When Deserters Are Heroes

By: Daniel Nardini

In an effort to break from its past, the Austrian government has recognized those Austrians who deserted from the German armed forces during World War II as “heores.” The Vienna authorities—Austria’s capital—intends to build a statue to honor those Austrians who deserted the German armed forces. Until recently Austrian deserters were treated by ordinary Austrians with contempt. They were seen as “cowards,” “traitors” and “enemies of the state.” In the 1990’s, the Austrian government started to confront its Nazi past and those who resisted it.

Normally no nation honors those who deserted its armed forces, and Austria is no exception. But the Nazi state was very much an exception. First of all, most Austrians did not want to unite with Germany in 1938. Germany forced an annexation with Austria pretty much at gunpoint. Second, the German armed forces, especially in Eastern Europe and in the former Soviet Union, did not follow the rules of war. German elite forces, such as the SS (Schultz Staffel), carried out massacres and brutal atrocities against civilians and against certainly groups pf people because of who they were. Jews were simply murdered because they were Jews. There was no way to appeal any orders in the Nazi military command—you simply obeyed or you were shot.

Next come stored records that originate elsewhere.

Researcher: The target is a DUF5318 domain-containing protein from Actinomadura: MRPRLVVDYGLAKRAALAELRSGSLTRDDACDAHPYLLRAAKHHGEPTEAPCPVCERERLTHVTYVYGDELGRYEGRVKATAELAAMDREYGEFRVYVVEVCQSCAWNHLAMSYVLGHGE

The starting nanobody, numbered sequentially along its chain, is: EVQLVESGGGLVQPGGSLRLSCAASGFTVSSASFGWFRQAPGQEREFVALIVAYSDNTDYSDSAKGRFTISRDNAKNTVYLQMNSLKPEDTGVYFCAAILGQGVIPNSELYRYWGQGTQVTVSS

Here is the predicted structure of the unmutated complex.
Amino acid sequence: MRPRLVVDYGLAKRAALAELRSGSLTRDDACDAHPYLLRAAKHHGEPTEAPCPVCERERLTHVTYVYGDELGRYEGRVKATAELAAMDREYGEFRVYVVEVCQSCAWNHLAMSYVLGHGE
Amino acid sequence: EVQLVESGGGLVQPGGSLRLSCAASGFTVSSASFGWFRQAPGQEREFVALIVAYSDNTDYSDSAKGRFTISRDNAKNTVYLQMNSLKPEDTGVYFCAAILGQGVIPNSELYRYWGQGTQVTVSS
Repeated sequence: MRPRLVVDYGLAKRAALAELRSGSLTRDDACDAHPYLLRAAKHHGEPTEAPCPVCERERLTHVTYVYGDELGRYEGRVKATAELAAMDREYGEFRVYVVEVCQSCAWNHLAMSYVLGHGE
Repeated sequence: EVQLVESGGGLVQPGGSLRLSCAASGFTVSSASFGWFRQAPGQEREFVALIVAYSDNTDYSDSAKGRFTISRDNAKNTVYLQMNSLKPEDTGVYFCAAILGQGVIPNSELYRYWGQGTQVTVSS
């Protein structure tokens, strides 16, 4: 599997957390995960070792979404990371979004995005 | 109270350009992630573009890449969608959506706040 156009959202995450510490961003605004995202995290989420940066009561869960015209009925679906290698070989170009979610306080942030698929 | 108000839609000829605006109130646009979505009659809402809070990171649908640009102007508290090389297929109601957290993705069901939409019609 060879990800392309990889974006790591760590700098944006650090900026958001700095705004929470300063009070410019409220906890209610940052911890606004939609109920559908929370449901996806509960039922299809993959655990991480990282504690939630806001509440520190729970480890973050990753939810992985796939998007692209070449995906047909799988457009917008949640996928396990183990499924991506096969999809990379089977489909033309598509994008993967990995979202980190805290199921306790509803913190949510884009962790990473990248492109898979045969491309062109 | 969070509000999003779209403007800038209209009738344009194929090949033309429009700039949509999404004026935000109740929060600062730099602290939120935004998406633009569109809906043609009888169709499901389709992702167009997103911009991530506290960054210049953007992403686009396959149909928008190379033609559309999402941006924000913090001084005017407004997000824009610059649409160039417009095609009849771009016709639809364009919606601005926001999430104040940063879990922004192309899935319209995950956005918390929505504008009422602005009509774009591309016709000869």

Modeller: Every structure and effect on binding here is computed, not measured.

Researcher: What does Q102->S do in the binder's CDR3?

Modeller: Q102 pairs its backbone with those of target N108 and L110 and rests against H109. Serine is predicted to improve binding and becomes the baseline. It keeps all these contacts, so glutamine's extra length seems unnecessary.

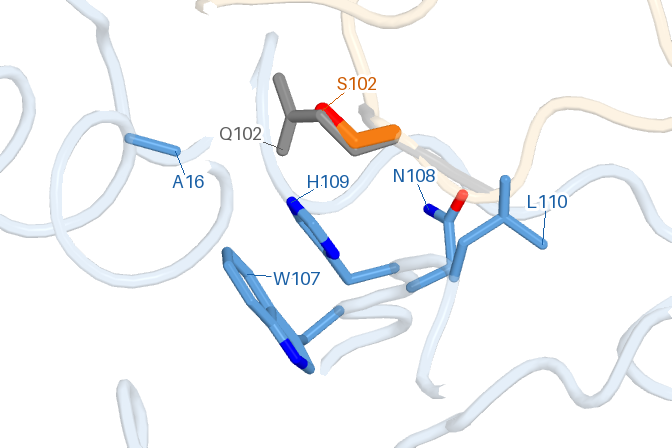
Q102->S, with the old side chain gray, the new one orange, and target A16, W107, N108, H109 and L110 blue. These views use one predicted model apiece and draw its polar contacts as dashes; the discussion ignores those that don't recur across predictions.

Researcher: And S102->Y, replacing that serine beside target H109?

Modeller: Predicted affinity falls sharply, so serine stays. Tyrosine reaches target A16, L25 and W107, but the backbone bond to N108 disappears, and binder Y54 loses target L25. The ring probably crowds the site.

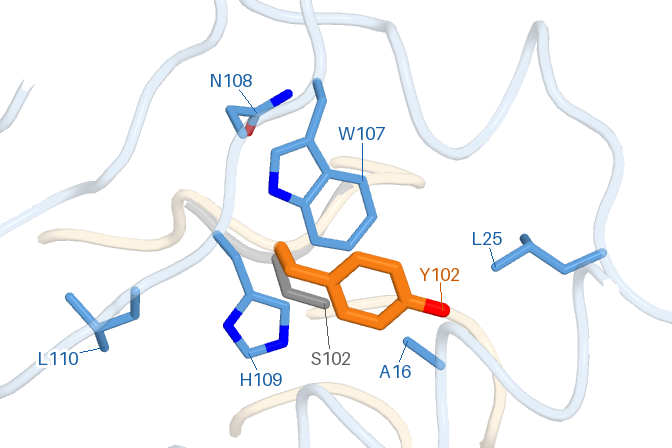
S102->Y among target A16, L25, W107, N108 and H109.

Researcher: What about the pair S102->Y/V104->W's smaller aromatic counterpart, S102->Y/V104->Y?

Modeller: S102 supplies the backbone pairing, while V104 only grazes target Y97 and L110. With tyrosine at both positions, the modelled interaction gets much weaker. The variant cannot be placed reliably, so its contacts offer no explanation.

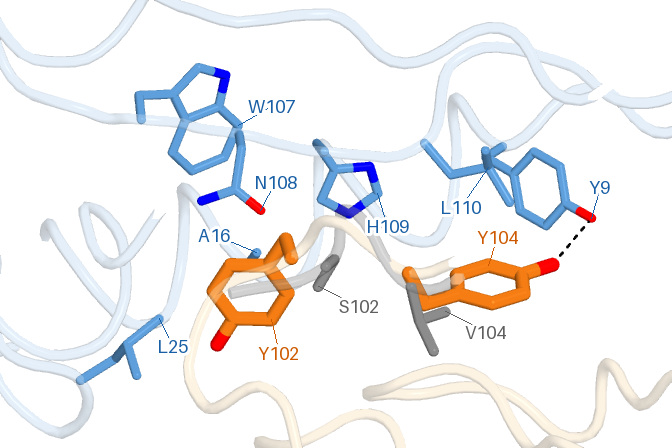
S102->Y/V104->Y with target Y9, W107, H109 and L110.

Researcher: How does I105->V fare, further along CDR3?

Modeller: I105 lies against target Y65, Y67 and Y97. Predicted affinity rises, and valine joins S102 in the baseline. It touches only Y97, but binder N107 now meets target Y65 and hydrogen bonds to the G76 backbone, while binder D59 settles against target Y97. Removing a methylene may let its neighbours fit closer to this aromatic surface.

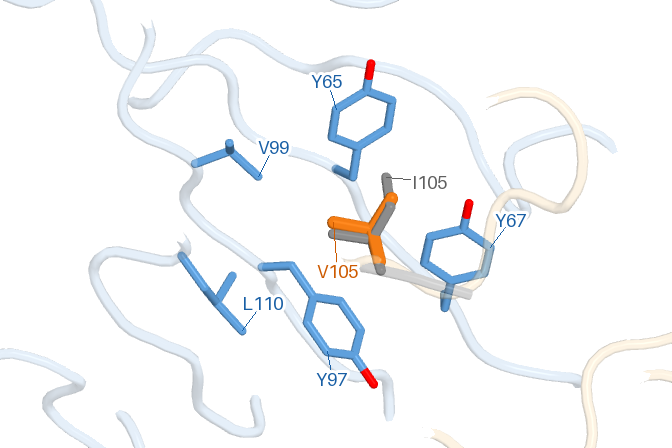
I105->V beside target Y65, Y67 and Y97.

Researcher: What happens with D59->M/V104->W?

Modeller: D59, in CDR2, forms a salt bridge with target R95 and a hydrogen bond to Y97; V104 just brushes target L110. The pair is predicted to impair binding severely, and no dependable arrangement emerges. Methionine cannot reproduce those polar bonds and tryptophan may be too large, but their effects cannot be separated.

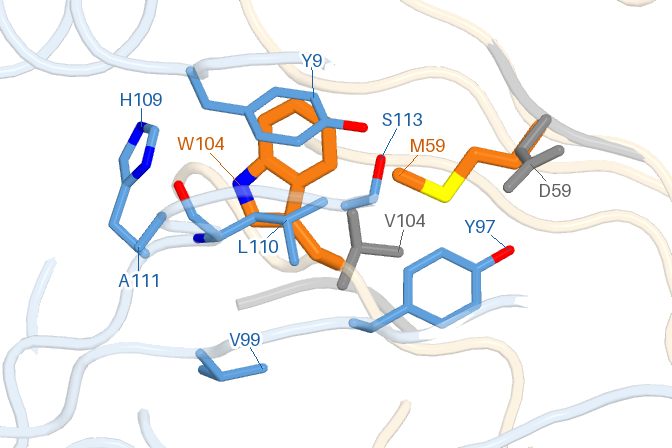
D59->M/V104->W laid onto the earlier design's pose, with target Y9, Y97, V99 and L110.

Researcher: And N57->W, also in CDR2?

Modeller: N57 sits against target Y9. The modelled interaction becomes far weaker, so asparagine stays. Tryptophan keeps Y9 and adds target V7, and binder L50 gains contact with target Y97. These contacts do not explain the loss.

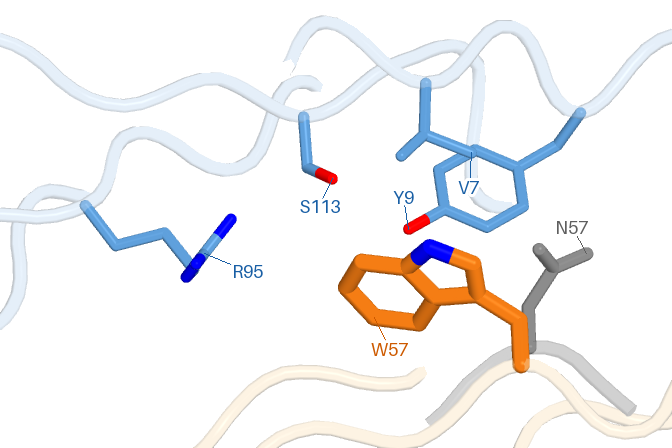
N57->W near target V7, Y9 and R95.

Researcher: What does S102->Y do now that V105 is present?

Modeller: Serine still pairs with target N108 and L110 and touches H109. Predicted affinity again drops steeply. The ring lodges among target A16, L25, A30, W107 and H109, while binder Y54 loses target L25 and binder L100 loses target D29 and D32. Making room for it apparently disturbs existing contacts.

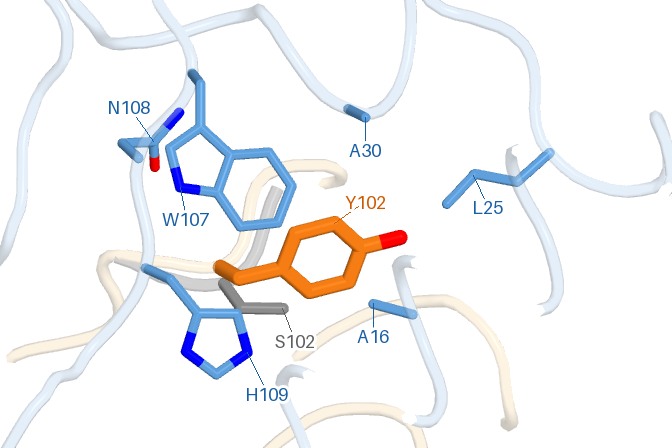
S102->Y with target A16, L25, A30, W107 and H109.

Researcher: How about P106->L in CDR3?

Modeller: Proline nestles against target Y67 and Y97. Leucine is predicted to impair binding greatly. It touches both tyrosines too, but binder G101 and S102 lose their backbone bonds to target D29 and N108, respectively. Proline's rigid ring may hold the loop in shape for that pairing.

Under these circumstances, an increasing number of Austrians deserted the German armed forces because they saw being included in them as not only illegal (because Austria had been forcibly annexed) but also immoral. In the minds of many Austrians who were forced to serve in the German armed forces of the time, there could be no morality in committing mass-murder, genocide, torture, whole-scale destruction of villages and cities for just “being there,” and occupying almost all of Europe to simply plunder it for the Third Reich. The Austrian government estimates that 15,000 to 20,000 Austrians deserted the German armed forces—the majority of them in the last days of the war.

Until recently they had to keep their desertion from the German armed forces a secret. They were not only stigmatized by their neighbors and even families. Neo-nazi groups in Austria have been known to attack and kill deserters from the German armed forces in the post-war period. Many of these deserters could not marry, or their families were equally stigmatized for the actions of one family member. It is fortunate that the Austrian government has taken the step to not only recognize the Nazi past but also to take away the stigma against those Austrian deserters who fled the German armed forces because of the evil nature of those they were fighting for.